**Description of the task**
Please repeat, exactly and without pictures, the lines of the entries below that run from the one containing "User: K35R and F78D on that background?" through the one containing "User: How do L5Y and N30D compare?".
—————
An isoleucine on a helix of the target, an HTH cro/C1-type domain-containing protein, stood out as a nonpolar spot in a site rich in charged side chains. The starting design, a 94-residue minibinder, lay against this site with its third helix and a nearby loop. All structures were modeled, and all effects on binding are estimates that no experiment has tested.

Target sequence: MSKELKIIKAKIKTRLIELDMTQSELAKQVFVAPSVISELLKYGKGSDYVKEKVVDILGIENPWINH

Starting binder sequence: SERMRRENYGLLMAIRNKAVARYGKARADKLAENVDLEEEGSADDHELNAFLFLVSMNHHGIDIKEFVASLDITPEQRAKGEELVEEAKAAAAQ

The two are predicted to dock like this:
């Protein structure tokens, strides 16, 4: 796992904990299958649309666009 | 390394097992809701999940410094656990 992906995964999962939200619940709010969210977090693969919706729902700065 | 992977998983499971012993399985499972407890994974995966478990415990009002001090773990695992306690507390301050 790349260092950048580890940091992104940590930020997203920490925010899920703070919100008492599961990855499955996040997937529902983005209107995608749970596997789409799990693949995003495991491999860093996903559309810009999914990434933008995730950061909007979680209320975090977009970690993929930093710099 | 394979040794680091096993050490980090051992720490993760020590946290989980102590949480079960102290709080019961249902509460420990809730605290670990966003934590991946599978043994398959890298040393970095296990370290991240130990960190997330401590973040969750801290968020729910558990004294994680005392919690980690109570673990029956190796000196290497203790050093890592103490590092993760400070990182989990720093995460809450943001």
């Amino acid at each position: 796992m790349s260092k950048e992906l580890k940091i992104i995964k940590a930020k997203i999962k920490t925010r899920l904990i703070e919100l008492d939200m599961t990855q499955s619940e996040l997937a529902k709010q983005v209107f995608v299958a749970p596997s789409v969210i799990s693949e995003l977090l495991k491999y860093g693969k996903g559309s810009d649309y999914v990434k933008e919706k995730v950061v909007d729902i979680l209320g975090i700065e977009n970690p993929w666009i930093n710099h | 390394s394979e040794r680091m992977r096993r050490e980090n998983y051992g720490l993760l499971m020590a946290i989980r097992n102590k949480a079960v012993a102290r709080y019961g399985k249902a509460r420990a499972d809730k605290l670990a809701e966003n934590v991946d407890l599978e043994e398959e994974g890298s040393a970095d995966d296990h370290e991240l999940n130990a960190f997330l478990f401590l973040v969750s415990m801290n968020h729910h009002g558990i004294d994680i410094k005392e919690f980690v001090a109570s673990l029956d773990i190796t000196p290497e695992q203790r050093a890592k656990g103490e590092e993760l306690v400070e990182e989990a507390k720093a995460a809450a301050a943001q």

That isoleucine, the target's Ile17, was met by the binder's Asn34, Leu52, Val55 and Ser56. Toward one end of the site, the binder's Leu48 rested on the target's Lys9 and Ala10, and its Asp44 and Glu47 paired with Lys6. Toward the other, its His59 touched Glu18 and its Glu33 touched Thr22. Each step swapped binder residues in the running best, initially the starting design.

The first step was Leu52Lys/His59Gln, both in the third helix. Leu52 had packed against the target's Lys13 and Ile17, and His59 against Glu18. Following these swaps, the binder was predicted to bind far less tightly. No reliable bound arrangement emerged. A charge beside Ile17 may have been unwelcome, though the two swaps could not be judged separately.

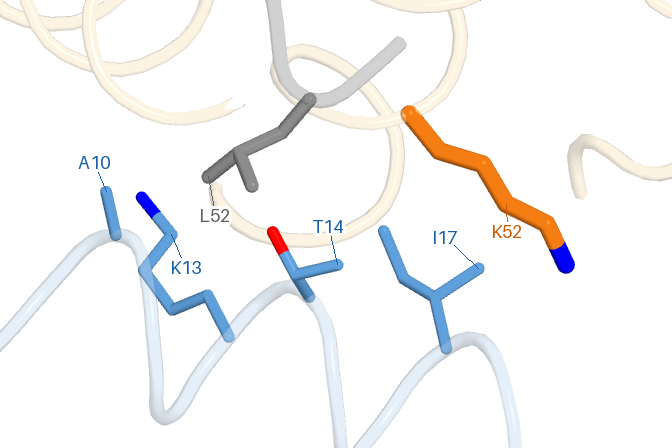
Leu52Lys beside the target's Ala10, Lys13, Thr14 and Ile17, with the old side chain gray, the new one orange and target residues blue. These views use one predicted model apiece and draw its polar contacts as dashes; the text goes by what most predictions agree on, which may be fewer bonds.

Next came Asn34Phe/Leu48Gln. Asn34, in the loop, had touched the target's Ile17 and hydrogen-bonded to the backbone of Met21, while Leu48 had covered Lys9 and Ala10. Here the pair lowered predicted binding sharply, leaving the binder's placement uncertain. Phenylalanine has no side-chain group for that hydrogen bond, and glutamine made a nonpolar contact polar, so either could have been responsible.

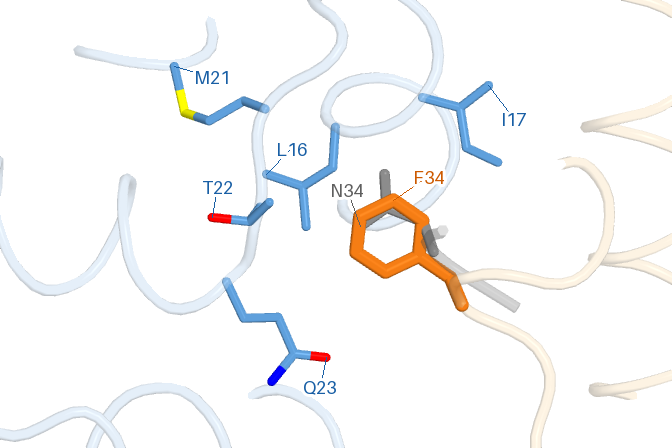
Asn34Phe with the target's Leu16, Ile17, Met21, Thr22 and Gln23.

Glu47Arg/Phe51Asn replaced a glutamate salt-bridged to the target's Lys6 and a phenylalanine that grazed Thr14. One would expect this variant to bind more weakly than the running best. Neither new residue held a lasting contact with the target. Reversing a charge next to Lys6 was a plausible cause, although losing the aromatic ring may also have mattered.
—————
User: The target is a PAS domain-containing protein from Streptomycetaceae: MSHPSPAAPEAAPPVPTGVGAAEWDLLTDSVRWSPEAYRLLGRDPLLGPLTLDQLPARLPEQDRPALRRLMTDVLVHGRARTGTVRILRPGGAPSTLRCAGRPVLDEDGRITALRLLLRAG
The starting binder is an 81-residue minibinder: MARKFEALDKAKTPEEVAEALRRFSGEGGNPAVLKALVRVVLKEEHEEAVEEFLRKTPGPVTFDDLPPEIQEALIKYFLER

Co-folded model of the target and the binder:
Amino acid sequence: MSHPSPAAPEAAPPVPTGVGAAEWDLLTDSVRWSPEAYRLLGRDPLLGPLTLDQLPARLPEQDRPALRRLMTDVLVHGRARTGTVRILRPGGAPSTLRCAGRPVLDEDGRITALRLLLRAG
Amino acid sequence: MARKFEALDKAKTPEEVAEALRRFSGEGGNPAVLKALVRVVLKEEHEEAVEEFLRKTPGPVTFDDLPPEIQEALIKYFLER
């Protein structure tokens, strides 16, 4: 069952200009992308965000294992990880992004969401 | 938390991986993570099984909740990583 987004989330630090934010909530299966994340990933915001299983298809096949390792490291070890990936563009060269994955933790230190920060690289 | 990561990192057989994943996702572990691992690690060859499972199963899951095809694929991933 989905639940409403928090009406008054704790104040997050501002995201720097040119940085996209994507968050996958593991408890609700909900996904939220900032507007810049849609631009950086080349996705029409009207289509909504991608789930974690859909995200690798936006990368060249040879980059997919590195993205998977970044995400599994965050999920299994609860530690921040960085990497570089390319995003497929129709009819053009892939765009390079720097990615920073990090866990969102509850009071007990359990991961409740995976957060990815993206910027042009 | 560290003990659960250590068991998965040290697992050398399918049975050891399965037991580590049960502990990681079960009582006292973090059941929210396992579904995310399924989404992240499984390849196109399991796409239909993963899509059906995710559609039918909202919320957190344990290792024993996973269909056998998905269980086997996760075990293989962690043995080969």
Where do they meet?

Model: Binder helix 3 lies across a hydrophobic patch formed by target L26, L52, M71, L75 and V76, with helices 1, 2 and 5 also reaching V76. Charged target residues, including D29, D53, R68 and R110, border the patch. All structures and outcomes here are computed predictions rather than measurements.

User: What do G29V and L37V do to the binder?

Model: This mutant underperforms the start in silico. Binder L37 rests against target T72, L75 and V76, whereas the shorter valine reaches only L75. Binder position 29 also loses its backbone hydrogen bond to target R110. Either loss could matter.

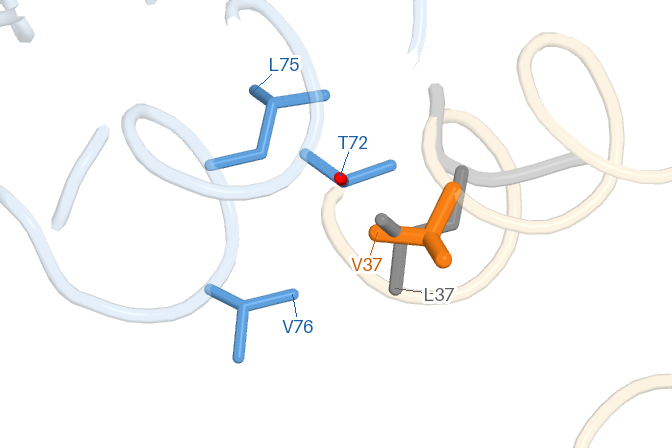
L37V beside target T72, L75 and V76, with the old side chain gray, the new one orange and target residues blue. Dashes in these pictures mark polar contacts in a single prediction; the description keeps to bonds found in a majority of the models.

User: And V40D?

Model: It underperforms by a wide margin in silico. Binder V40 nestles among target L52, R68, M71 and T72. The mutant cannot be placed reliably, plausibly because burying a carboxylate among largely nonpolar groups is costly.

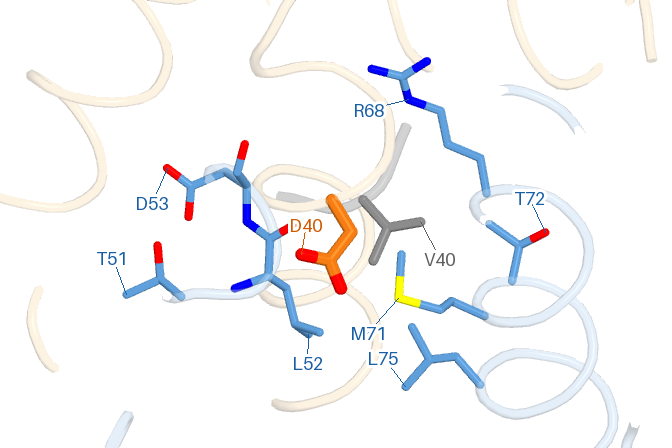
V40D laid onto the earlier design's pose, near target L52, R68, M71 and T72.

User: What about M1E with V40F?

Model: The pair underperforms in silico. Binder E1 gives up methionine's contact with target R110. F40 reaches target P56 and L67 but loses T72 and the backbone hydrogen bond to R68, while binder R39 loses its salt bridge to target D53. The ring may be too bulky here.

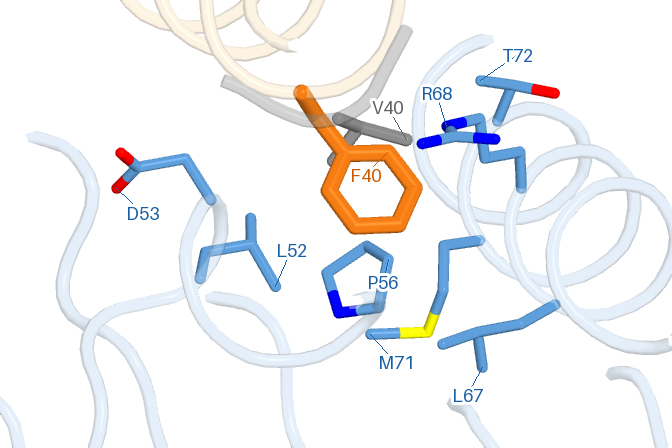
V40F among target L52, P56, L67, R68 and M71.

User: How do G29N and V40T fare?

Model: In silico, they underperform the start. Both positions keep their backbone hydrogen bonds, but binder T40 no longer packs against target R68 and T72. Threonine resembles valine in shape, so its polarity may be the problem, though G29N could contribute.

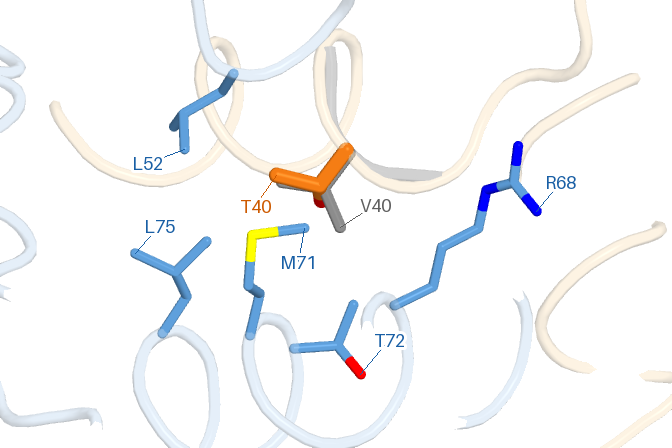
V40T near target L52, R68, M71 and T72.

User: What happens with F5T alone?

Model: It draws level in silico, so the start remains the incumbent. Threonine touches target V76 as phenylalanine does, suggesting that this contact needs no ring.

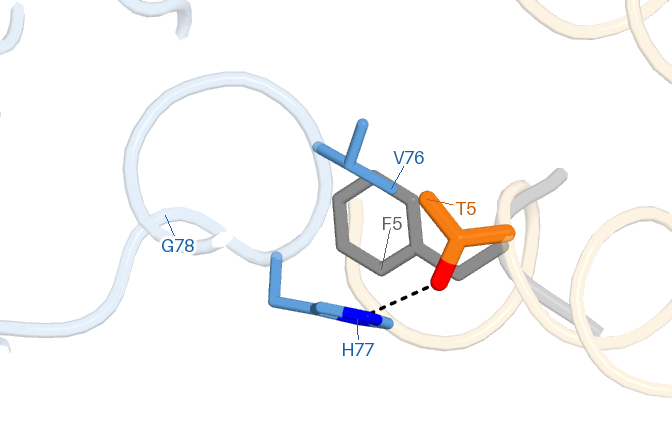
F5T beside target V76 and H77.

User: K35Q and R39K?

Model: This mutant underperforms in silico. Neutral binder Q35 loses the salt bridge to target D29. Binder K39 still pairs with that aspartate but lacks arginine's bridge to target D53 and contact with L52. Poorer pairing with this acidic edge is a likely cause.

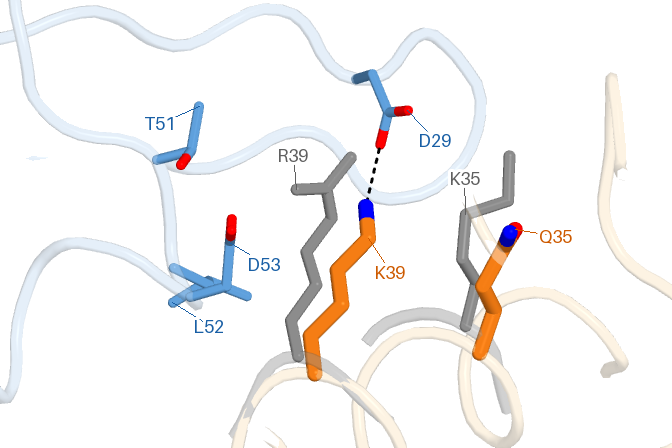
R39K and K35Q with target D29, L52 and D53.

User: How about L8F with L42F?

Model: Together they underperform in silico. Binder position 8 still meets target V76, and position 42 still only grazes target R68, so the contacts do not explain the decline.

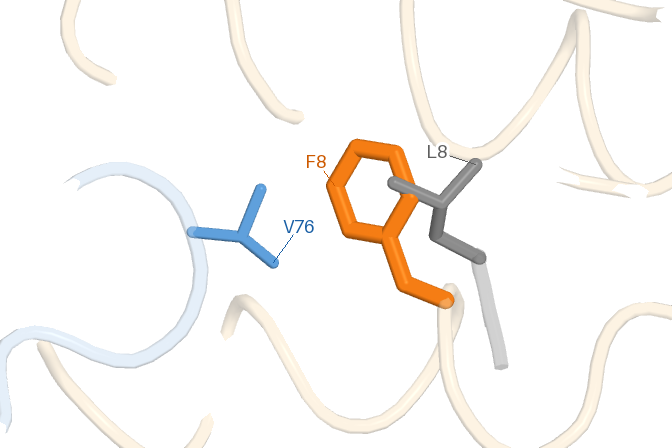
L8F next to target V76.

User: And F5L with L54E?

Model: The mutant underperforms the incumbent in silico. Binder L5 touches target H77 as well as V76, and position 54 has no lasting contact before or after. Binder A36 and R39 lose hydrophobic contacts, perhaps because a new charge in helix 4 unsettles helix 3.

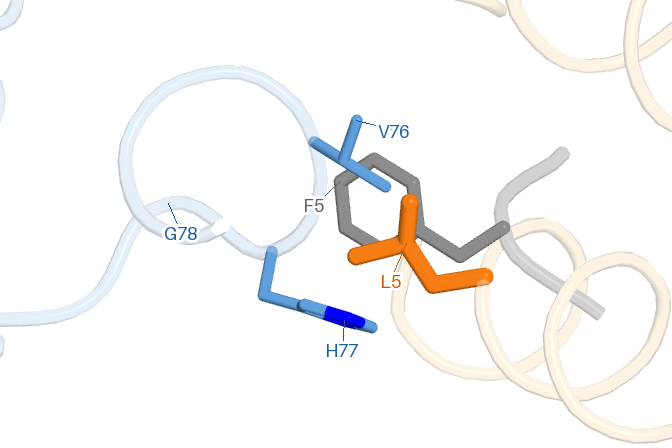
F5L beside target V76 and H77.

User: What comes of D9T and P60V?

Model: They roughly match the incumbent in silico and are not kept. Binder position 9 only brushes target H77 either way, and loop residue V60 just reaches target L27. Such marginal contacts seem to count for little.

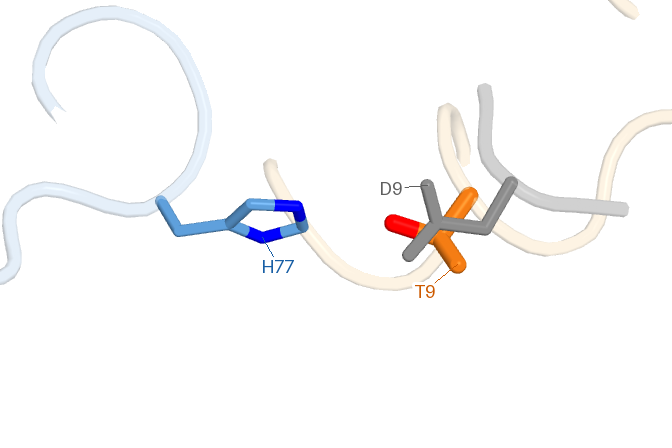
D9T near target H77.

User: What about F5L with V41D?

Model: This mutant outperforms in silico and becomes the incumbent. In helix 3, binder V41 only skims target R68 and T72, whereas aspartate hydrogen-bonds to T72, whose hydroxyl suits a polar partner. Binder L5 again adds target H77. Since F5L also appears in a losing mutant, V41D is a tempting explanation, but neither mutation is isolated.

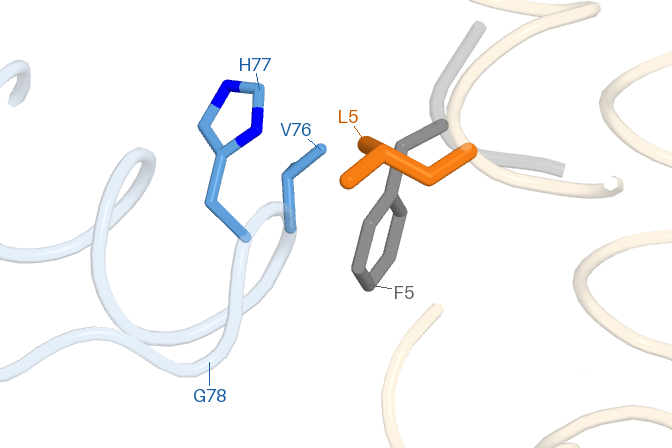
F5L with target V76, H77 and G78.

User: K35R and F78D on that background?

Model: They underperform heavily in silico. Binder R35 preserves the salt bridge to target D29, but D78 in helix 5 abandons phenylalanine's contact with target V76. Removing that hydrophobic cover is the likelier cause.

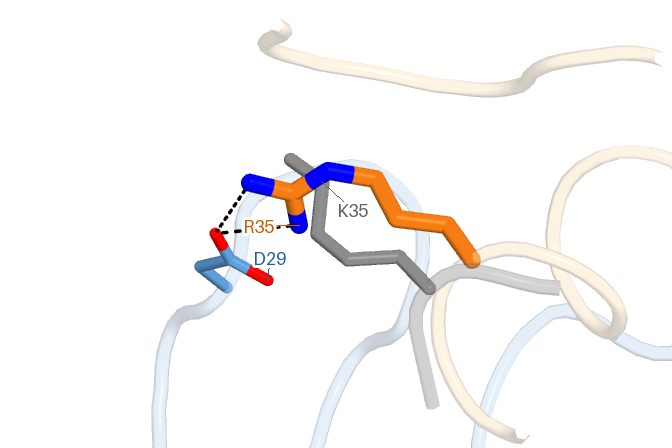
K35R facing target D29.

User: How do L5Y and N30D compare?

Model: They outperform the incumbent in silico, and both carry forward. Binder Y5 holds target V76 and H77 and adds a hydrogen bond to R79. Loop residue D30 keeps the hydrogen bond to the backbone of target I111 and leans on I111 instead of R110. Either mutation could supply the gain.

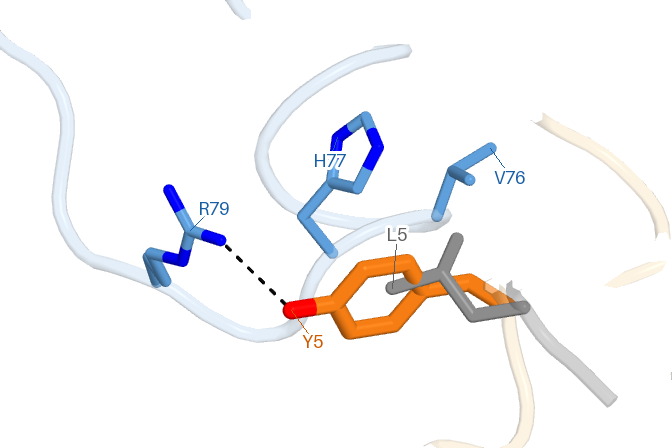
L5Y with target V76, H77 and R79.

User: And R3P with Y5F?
—————
**Exercise answer**
User: K35R and F78D on that background?

Model: They underperform heavily in silico. Binder R35 preserves the salt bridge to target D29, but D78 in helix 5 abandons phenylalanine's contact with target V76. Removing that hydrophobic cover is the likelier cause.

K35R facing target D29.

User: How do L5Y and N30D compare?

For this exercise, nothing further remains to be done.